• **The task**
Comb the records below for the string "Repeated" and copy each line where it turns up.

• **Stored records**

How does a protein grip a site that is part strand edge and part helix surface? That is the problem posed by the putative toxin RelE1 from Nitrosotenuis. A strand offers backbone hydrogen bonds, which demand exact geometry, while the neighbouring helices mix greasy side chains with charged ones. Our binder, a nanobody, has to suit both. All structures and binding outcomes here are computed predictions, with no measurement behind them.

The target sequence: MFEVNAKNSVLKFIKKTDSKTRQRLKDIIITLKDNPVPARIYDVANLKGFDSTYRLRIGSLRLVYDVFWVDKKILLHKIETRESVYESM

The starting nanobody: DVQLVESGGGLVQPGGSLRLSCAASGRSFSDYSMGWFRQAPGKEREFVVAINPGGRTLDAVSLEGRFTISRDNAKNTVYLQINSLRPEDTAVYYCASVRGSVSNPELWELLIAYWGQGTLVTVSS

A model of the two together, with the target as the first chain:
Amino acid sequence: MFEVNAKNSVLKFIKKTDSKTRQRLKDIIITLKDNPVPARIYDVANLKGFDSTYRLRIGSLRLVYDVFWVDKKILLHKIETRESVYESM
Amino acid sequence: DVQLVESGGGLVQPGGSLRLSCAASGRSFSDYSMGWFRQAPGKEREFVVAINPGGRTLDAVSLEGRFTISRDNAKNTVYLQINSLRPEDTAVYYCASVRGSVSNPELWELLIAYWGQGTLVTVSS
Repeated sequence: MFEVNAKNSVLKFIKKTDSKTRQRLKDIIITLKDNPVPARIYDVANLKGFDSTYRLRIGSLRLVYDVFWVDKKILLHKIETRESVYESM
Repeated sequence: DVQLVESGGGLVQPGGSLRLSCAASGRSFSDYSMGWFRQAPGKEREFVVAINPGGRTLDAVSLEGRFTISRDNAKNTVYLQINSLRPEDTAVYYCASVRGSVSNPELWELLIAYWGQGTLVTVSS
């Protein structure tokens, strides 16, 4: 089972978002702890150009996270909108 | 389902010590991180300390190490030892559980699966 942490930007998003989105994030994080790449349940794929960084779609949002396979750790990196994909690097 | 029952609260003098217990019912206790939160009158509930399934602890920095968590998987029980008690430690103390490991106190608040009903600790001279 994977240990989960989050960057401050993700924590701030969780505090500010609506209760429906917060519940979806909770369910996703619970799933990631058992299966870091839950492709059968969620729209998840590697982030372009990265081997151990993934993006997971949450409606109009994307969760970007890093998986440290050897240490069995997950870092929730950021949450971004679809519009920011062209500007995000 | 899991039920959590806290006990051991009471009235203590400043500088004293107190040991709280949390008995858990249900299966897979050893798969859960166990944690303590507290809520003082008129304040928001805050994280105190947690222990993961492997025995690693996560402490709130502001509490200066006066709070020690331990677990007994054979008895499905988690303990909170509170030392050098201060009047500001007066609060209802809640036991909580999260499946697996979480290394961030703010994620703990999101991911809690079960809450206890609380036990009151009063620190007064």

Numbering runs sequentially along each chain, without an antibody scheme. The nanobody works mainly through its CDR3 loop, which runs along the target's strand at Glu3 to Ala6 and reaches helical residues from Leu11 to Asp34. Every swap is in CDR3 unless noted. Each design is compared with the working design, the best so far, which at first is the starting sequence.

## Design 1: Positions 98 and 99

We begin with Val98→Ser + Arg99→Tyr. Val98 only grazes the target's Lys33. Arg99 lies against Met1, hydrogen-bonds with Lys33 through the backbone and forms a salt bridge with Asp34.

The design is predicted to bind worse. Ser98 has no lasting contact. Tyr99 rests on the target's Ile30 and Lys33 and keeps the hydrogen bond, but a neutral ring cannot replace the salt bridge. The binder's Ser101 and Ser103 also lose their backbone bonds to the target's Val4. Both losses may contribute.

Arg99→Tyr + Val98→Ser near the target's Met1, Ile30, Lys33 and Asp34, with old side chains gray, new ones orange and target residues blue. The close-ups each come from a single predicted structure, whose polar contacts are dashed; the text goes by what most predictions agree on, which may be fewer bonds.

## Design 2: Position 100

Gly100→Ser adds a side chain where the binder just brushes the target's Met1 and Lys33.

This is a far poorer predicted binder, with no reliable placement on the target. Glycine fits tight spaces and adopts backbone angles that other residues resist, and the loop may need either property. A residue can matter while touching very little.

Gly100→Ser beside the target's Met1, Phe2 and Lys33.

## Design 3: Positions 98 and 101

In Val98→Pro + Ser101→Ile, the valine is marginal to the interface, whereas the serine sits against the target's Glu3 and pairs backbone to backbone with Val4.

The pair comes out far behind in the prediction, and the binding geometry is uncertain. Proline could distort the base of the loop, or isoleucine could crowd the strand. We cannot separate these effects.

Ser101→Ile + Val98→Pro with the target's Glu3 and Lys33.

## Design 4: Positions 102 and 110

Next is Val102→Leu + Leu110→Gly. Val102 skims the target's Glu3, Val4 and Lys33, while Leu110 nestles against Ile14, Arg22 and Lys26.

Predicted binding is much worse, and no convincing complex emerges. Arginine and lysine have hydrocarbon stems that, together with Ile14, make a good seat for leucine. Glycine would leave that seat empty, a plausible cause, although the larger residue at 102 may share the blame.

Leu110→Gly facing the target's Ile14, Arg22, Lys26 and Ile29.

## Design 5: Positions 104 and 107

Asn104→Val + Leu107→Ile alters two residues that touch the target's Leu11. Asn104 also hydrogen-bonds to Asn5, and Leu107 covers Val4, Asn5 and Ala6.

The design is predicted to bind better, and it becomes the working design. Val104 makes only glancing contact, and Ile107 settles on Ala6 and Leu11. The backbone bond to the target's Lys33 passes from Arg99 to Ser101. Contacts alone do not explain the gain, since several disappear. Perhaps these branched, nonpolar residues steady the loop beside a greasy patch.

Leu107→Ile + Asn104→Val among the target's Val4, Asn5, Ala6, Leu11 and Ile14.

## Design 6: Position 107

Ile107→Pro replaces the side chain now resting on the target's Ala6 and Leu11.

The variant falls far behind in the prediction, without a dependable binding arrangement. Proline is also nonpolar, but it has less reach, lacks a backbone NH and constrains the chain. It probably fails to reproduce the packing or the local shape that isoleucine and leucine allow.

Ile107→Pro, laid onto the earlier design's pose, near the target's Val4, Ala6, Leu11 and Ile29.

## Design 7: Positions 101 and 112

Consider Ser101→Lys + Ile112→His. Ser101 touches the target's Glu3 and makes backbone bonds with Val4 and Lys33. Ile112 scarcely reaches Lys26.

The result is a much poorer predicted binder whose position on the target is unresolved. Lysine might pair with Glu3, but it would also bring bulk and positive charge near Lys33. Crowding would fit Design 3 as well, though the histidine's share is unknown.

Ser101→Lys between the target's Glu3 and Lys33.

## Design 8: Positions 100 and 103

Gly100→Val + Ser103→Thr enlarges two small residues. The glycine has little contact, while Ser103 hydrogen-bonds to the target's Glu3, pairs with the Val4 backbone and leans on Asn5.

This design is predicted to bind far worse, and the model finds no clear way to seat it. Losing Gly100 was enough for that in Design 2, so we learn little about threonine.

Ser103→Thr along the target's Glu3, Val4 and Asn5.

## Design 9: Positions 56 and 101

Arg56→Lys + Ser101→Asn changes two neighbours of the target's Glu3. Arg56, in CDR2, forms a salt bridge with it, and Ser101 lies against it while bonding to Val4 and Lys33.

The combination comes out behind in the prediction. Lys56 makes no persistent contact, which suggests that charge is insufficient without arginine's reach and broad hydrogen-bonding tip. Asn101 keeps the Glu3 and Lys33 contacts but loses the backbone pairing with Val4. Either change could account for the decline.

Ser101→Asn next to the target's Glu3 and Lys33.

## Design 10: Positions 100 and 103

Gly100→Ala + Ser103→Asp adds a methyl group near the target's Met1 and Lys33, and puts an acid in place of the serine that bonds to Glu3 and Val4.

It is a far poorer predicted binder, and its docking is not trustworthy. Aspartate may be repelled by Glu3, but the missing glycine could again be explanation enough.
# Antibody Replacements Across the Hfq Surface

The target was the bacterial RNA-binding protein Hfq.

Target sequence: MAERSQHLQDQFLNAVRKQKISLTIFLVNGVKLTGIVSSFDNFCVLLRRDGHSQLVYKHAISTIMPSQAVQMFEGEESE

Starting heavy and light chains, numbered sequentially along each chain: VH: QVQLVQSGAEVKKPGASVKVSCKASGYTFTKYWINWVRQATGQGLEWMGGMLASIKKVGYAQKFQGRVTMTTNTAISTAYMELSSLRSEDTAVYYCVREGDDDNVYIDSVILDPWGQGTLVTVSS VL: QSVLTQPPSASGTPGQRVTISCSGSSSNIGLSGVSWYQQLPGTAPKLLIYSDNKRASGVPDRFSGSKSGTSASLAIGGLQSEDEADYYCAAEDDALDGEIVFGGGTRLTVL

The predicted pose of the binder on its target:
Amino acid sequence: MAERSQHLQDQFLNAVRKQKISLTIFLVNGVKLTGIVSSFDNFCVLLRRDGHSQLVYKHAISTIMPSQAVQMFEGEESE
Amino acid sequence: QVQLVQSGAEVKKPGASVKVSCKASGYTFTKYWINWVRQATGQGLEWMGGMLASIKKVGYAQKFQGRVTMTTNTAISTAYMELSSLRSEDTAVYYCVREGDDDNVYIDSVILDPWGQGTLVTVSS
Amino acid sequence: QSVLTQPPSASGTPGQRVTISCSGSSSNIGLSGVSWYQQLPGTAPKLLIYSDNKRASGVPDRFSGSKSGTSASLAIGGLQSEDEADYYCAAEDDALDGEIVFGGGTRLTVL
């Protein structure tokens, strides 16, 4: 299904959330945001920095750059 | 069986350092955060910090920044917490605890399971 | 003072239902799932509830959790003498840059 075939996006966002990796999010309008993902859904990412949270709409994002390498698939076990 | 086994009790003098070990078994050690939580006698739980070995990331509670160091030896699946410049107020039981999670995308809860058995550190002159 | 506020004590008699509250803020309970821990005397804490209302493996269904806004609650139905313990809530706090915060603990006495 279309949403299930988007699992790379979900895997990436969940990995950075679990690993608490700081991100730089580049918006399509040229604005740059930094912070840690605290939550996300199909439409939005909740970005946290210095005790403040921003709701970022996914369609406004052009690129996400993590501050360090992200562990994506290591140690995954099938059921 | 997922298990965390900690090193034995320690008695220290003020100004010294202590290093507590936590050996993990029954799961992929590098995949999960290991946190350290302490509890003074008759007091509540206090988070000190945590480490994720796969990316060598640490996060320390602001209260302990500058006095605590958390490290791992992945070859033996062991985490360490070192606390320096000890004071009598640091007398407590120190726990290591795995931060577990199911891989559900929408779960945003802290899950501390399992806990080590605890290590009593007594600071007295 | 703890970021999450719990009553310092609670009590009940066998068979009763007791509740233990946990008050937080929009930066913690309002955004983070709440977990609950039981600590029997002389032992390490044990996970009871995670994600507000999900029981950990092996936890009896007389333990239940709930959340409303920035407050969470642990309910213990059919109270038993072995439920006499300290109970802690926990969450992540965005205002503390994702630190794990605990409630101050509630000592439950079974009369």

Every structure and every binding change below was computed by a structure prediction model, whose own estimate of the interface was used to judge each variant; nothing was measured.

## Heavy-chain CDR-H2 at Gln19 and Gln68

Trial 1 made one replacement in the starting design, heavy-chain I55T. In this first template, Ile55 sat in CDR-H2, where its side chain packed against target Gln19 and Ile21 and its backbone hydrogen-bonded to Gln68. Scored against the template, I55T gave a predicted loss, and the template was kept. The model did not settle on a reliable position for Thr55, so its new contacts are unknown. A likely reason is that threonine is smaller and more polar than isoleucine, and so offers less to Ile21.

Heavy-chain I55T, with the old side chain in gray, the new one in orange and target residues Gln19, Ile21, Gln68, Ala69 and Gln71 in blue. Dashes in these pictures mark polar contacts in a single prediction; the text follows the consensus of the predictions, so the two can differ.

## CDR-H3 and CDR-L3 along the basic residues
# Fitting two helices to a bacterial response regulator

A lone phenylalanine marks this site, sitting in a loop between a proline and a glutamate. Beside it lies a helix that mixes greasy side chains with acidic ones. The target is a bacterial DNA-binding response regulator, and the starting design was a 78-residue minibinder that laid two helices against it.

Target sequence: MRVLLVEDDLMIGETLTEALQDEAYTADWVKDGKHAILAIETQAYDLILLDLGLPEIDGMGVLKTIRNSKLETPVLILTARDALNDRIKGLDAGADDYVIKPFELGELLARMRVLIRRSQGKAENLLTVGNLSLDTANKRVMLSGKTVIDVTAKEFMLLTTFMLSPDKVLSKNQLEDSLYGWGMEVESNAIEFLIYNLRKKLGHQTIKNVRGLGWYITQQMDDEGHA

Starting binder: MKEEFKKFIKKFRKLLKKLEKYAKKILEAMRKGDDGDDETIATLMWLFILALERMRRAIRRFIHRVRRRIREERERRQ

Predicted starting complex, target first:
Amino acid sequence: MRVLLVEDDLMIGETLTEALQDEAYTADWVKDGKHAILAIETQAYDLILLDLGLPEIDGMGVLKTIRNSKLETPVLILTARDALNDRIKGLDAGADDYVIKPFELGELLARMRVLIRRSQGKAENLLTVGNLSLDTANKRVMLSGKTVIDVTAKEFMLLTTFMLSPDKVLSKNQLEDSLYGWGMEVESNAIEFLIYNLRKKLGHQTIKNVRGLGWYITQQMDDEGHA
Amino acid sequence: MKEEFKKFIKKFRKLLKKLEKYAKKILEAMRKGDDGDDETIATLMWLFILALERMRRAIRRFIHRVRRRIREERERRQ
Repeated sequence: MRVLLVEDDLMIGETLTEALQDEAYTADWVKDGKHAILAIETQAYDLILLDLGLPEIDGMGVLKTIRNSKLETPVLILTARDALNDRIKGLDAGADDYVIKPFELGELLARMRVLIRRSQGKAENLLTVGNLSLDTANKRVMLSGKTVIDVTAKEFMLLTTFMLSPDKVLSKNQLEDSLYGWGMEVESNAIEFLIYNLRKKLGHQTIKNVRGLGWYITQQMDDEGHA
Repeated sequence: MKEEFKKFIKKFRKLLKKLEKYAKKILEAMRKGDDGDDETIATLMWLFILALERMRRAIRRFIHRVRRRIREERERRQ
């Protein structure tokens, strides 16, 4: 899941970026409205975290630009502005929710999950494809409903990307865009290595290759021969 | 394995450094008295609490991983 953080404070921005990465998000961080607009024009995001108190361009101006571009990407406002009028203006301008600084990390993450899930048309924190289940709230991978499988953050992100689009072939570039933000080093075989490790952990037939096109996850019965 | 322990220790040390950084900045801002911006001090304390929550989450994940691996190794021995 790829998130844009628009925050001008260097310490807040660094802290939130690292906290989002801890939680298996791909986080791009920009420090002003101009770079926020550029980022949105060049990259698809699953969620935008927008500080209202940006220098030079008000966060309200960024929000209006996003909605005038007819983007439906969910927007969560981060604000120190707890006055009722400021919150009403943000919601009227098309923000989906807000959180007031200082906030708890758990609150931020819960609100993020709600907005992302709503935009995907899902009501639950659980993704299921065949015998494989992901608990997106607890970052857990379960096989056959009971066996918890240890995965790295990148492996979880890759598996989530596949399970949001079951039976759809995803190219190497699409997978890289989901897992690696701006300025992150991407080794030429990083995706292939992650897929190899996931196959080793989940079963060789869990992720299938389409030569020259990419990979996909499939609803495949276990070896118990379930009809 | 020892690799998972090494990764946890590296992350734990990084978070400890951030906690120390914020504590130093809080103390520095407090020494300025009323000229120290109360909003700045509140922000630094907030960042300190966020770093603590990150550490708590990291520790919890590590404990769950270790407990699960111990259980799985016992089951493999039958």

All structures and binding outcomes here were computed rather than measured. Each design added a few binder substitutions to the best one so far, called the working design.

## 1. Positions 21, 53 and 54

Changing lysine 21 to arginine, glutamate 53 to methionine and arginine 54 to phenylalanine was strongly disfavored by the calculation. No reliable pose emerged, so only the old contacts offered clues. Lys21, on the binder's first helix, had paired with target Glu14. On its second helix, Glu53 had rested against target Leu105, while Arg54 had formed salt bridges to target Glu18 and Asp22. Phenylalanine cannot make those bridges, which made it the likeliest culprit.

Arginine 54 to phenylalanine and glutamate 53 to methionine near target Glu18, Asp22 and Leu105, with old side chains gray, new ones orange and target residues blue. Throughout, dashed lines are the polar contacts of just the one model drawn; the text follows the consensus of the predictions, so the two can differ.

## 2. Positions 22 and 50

• **Task result**
Repeated sequence: MFEVNAKNSVLKFIKKTDSKTRQRLKDIIITLKDNPVPARIYDVANLKGFDSTYRLRIGSLRLVYDVFWVDKKILLHKIETRESVYESM
Repeated sequence: DVQLVESGGGLVQPGGSLRLSCAASGRSFSDYSMGWFRQAPGKEREFVVAINPGGRTLDAVSLEGRFTISRDNAKNTVYLQINSLRPEDTAVYYCASVRGSVSNPELWELLIAYWGQGTLVTVSS
Repeated sequence: MRVLLVEDDLMIGETLTEALQDEAYTADWVKDGKHAILAIETQAYDLILLDLGLPEIDGMGVLKTIRNSKLETPVLILTARDALNDRIKGLDAGADDYVIKPFELGELLARMRVLIRRSQGKAENLLTVGNLSLDTANKRVMLSGKTVIDVTAKEFMLLTTFMLSPDKVLSKNQLEDSLYGWGMEVESNAIEFLIYNLRKKLGHQTIKNVRGLGWYITQQMDDEGHA
Repeated sequence: MKEEFKKFIKKFRKLLKKLEKYAKKILEAMRKGDDGDDETIATLMWLFILALERMRRAIRRFIHRVRRRIREERERRQ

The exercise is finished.